Duchu, kim jesteś? – zażądał Andy. Bobby milczał, całe jego ciało było napięte, wargi zaciśnięte, a oczy wybałuszone. Brał gorączkowe, krótkie oddechy przez nos. Jego twarz była szkarłatna. Duchu” – powiedział Andy – „rozkazuję ci, żebyś nam powiedział, kim jesteś w imieniu Jezusa! „Nie wspominaj tego imienia!” duch syknął i przeklął
(Spirit, who are you?' Andy demanded.Bobby remained silent, his entire body strained, his lips tightly together, his eyes bulging out. He was taking frantic, short breaths through his nose. His face was crimson.Spirit,' said Andy, 'I command you to tell us who you are in Jesus' name!'Don't you mention that name!' the spirit hissed and then cursed)

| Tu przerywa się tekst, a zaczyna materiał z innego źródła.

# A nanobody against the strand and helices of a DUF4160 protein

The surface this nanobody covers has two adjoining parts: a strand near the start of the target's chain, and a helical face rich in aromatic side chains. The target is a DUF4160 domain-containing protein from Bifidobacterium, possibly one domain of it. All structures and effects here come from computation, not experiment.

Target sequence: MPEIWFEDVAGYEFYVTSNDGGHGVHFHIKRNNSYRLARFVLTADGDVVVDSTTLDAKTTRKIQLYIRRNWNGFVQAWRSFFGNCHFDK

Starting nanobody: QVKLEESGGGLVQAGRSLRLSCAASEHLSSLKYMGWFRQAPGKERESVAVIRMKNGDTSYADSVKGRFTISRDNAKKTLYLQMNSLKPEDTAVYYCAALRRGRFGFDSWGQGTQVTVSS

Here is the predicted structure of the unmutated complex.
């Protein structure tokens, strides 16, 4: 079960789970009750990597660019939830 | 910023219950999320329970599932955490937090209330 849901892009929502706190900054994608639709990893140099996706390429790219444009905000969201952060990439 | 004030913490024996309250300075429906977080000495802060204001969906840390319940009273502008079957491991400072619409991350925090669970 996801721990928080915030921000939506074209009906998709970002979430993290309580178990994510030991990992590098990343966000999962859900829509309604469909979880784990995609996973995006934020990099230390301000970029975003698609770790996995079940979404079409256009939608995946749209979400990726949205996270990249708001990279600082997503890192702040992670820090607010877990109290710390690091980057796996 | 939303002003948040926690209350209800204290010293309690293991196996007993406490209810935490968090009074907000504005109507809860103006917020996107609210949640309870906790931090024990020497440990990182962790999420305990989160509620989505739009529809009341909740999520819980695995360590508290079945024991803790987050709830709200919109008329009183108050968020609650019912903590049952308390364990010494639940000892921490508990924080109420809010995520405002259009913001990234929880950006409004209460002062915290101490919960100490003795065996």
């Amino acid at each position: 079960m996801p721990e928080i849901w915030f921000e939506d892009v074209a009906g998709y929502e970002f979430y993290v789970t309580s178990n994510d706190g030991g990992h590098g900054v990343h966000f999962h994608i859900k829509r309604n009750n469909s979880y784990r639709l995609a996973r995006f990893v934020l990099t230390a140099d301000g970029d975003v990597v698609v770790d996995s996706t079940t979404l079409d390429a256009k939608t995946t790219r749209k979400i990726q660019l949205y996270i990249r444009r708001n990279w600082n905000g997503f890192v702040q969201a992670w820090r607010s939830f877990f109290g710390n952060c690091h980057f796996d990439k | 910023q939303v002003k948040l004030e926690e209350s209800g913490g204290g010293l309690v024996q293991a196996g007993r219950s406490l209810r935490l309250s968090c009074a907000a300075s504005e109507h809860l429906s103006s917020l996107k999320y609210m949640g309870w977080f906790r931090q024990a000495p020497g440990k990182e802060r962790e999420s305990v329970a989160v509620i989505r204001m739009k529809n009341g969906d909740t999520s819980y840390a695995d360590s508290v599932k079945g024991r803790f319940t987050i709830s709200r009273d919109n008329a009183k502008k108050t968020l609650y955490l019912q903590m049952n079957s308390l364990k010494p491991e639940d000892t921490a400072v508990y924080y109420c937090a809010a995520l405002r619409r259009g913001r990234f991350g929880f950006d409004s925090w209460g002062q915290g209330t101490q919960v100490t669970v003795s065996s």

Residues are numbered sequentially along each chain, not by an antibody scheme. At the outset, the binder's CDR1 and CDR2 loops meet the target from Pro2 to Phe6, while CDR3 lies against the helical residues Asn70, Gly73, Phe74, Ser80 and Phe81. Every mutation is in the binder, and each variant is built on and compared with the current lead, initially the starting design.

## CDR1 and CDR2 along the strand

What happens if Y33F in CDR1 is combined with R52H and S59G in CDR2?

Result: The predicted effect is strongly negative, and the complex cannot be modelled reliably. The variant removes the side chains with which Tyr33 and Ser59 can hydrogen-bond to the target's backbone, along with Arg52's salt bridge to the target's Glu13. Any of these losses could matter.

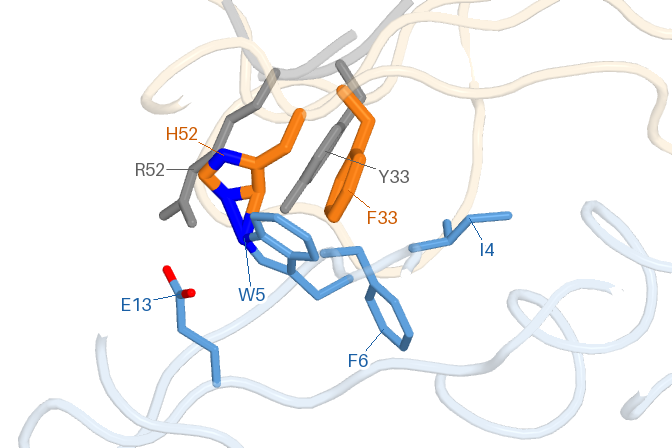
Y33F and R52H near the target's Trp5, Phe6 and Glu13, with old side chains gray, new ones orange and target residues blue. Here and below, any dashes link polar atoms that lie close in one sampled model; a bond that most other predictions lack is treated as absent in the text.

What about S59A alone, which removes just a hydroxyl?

W pełnej napięcia chwili Andy konfrontuje się z duchem, żądając poznania jego tożsamości. Bobby, przytłoczony i milczący, wyraźnie zmaga się ze strachem, fizycznie reagując na sytuację, co pokazuje intensywność spotkania. Jego oddech jest szybki i płytki, a jego dyskomfort jest widoczny na jego zarumienionej twarzy.
Kiedy Andy przywołuje imię Jezusa, duch reaguje agresywnie, odrzucając to wzmiankę sykiem i przekleństwem. Ta interakcja uwydatnia walkę o władzę pomiędzy królestwem duchowym i śmiertelnym, podkreślając pilność i niebezpieczeństwo obecne w ich konfrontacji.